Recruitment is not doing well right now. I fully anticipate that if college is free and debt is completely canceled, as it should be, that will severely undermine the military’s ability to get people to enlist — even as they continue to change the requirements [to] make it easier to enlist, such as raising the age and giving a lot of waivers for people with criminal records.

I want to pivot the conversation to talk a little about the role of stereotypes. You talked about the portrayal of Central American migrant men in particular and how they were depicted as violent gang members. But at the same time, that same stereotype of the hyper-masculine man was the same reason recruiters said those qualities made them well suited to join to only have that backfire because they were put in dangerous military positions.

Is that still quite common? Are there other similar stereotypes that you’ve seen with other groups as well?
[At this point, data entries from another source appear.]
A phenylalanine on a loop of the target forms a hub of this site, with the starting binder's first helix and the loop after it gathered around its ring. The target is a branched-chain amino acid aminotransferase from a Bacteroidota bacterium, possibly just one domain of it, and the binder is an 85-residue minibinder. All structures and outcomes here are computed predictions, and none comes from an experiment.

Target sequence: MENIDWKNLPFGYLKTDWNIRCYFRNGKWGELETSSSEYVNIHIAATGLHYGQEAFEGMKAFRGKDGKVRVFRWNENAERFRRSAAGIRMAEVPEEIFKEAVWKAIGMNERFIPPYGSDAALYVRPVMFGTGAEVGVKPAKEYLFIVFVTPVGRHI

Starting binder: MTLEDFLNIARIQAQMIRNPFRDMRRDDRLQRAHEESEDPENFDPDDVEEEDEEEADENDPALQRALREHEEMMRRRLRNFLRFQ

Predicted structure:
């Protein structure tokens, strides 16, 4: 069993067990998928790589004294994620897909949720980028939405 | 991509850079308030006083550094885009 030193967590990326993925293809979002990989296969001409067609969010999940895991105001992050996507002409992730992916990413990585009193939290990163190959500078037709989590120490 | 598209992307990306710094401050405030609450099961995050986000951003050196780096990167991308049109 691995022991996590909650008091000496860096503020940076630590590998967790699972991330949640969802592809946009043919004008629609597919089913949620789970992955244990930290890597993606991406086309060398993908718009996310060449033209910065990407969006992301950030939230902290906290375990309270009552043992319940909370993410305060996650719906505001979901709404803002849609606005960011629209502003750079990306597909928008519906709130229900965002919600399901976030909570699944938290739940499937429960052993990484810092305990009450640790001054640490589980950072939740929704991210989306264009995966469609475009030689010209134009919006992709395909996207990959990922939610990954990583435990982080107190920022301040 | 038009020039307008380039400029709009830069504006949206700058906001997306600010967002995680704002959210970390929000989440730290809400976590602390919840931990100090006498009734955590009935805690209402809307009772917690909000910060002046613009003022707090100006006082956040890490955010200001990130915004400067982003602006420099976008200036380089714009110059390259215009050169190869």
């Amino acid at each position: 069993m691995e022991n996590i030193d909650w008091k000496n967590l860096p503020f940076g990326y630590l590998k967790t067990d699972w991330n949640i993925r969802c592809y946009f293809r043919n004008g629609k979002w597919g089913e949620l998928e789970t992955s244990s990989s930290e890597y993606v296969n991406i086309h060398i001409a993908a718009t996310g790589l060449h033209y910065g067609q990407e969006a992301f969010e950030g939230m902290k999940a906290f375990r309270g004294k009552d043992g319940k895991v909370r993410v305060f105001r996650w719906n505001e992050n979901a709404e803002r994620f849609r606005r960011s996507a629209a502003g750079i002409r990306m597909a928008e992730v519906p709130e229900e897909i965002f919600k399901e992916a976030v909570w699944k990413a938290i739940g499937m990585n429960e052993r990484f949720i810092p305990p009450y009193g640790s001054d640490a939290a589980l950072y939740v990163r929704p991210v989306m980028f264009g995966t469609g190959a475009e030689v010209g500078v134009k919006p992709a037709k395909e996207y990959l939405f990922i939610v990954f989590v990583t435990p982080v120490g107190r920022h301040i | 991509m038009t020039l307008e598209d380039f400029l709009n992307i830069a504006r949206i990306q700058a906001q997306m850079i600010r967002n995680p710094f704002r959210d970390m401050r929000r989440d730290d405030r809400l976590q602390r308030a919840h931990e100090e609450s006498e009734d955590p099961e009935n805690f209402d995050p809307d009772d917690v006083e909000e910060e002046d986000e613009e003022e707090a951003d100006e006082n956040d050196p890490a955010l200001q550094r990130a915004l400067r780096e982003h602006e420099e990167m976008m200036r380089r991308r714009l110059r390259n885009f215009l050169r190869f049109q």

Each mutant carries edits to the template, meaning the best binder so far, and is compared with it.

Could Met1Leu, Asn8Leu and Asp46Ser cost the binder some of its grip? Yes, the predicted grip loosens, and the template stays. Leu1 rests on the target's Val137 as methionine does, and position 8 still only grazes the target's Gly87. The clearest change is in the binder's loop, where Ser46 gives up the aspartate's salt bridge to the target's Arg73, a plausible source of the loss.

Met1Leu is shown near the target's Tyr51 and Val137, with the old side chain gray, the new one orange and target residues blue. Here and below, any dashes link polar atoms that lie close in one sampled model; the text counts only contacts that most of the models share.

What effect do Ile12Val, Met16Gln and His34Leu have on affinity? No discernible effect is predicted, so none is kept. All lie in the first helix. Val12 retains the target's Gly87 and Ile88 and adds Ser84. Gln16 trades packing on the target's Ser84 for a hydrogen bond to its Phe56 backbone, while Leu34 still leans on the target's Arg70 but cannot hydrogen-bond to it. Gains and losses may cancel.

I’m glad you picked up on that because to me the whole masculinity and gender aspect is fascinating. I was able to interview people from so many different countries across the world, and people are racialized differently. There is this powerful stereotype that really reduces the humanity of these men. It flattens what they can be as people in ways that harm them and also harm their victims, as they are foot soldiers sometimes in the same regions that they came from.

The difference with Central American men — but also with Latinx men in general — and the contrast with Asian men is really striking. The U.S. stereotype of Asian men is one of lacking masculinity or being deficient in masculinity, and the military service was an attempt to correct that and attempt to acquire these layers of warrior masculinities to repair the damage that they suffered to their images as Asian men specifically.

The military definitely capitalizes on that and seeds it and grows it sends it out in the world and back into the communities.

Was there any particular individual or story that you met that resonated with you from your book?

Miguel’s — that’s why I put him first. He’s also a neighbor.

We were both active in a neighborhood group that just did organizing around workers’ rights. I had already started the project, which was going very slow. I had learned that he was a veteran and that he was a noncitizen who enlisted. He was very generous. We had this beautiful conversation in a local coffee shop.